La polémoine de Van Brunt est une plante vivace qui se rencontre dans les sols riches et profonds. Au Québec, sa floraison va environ du 20 juin au 25 juillet, selon les années, et dure donc environ cinq semaines. Les fruits sont mûrs au moins à partir de la mi-août.

Déplacements et dispersion

La dispersion des graines se fait le plus facilement pendant l’hiver. À cette période de l’année, les tiges dépassent de la couche de neige, et les graines peuvent être dispersées par le vent sur la croûte ou la surface neigeuse; parfois, les tiges peuvent se briser puis rouler au vent. La distance parcourue peut alors aller jusqu'à plusieurs centaines de mètres.

Nutrition et interactions interspécifiques

Le Polemonium vanbruntiae ne vit pas en symbiote ni en parasite avec d’autres espèces. Cependant, les plantes compagnes fournissent, en se décomposant avec l’aide des micro-organismes, la matière organique nécessaire à la formation des sols riches et profonds que fréquente la polémoine. Évidemment, les alluvions apportées par les rivières ou ruisseaux, et le drainage ou ruissellement oblique, sont aussi importants.

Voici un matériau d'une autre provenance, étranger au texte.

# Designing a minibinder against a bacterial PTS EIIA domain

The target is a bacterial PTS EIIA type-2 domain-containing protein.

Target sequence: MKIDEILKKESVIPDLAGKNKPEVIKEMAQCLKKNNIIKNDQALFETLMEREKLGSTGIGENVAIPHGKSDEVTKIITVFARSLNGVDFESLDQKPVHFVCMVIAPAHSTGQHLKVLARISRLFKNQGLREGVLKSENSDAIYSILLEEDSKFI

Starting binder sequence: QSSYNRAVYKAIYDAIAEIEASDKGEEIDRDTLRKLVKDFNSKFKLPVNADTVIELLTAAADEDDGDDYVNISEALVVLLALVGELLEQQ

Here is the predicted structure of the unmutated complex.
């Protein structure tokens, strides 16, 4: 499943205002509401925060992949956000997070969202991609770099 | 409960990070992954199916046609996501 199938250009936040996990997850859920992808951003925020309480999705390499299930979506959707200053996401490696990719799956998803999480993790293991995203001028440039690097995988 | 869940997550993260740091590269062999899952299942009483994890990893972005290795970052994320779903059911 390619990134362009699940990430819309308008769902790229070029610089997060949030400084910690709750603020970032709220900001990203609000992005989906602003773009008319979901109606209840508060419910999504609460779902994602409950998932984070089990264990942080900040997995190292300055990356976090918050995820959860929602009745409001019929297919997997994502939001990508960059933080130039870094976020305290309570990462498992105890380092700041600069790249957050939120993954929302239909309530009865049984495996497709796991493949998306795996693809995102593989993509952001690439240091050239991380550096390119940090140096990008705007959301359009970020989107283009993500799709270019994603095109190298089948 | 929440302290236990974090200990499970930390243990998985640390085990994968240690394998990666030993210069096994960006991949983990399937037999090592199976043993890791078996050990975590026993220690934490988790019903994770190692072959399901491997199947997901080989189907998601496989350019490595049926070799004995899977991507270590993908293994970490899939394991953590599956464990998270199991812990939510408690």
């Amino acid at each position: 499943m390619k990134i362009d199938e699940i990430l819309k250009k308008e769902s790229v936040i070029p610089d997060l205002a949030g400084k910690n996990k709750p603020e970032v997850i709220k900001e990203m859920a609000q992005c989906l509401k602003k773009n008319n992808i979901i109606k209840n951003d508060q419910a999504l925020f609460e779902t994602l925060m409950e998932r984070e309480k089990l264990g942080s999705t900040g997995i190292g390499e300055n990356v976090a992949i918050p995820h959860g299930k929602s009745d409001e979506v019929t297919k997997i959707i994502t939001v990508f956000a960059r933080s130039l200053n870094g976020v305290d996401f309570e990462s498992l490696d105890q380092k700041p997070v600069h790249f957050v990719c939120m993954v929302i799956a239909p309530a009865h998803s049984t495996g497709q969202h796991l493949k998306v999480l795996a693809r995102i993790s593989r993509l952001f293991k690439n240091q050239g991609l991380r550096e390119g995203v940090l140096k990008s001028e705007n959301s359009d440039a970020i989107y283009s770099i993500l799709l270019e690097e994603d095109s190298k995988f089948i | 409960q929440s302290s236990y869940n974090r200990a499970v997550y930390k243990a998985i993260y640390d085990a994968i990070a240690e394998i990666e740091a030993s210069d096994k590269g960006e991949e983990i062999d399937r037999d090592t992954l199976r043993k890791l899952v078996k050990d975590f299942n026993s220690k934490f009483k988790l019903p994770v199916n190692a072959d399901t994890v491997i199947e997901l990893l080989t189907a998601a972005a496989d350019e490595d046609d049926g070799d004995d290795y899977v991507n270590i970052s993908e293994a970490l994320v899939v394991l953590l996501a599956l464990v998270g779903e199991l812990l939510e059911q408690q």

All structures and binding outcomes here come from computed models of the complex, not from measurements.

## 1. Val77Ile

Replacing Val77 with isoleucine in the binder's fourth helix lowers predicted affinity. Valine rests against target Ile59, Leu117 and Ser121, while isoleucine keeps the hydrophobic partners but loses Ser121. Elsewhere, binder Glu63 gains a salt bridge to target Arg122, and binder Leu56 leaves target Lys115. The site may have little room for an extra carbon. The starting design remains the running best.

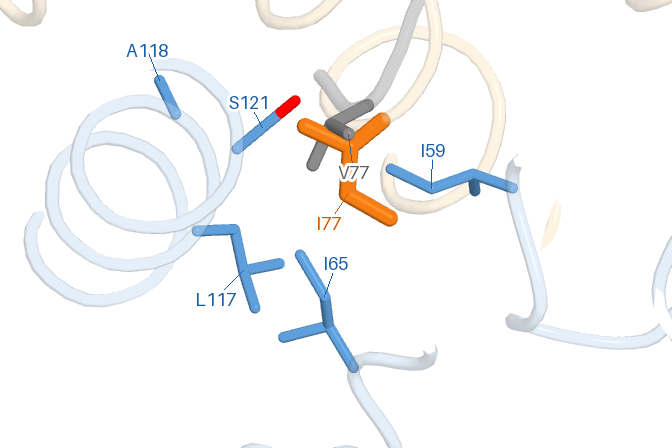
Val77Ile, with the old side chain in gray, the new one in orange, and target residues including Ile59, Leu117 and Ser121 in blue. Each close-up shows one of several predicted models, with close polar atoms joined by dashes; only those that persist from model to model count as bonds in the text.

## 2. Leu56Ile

À part le cerf de Virginie, la plante peut être broutée par des insectes, mais ces interactions négatives ne semblent pas importantes.

Comportement et adaptabilité

La polémoine de Van Brunt tolère un certain niveau de changement de son habitat, mais ne tolère pas les grands changements, comme les inondations permanentes ou l’assèchement des sols. Au sujet des inondations permanentes, l’exemple se voit à Saint-Adrien, où la population est presque disparue (un seul individu observé en 2001) à la suite de l’élargissement de la route située à proximité, qui a modifié le drainage et provoqué une inondation prolongée.

D’autre part, à la rivière Stoke, un des deux sites, celui au nord, a été fauché et en partie labouré à la fin des années 1990. Plusieurs individus de polémoine disparurent alors. C’est aussi ce qui est arrivé à l’emplacement de Saints-Martyrs, mais cette fois, c’est une coupe forestière et le drainage qui ont été pratiqués.

La transplantation a déjà été effectuée avec succès. Il y a au moins 18 spécimens vivants au Jardin botanique de Montréal. À cet endroit, une équipe a récemment entrepris des travaux de culture et de germination sur les plantes en situation précaire ou en péril au Québec, et le Polemonium vanbruntiae est en tête de leur liste (A. Meilleur, comm. pers. 2002).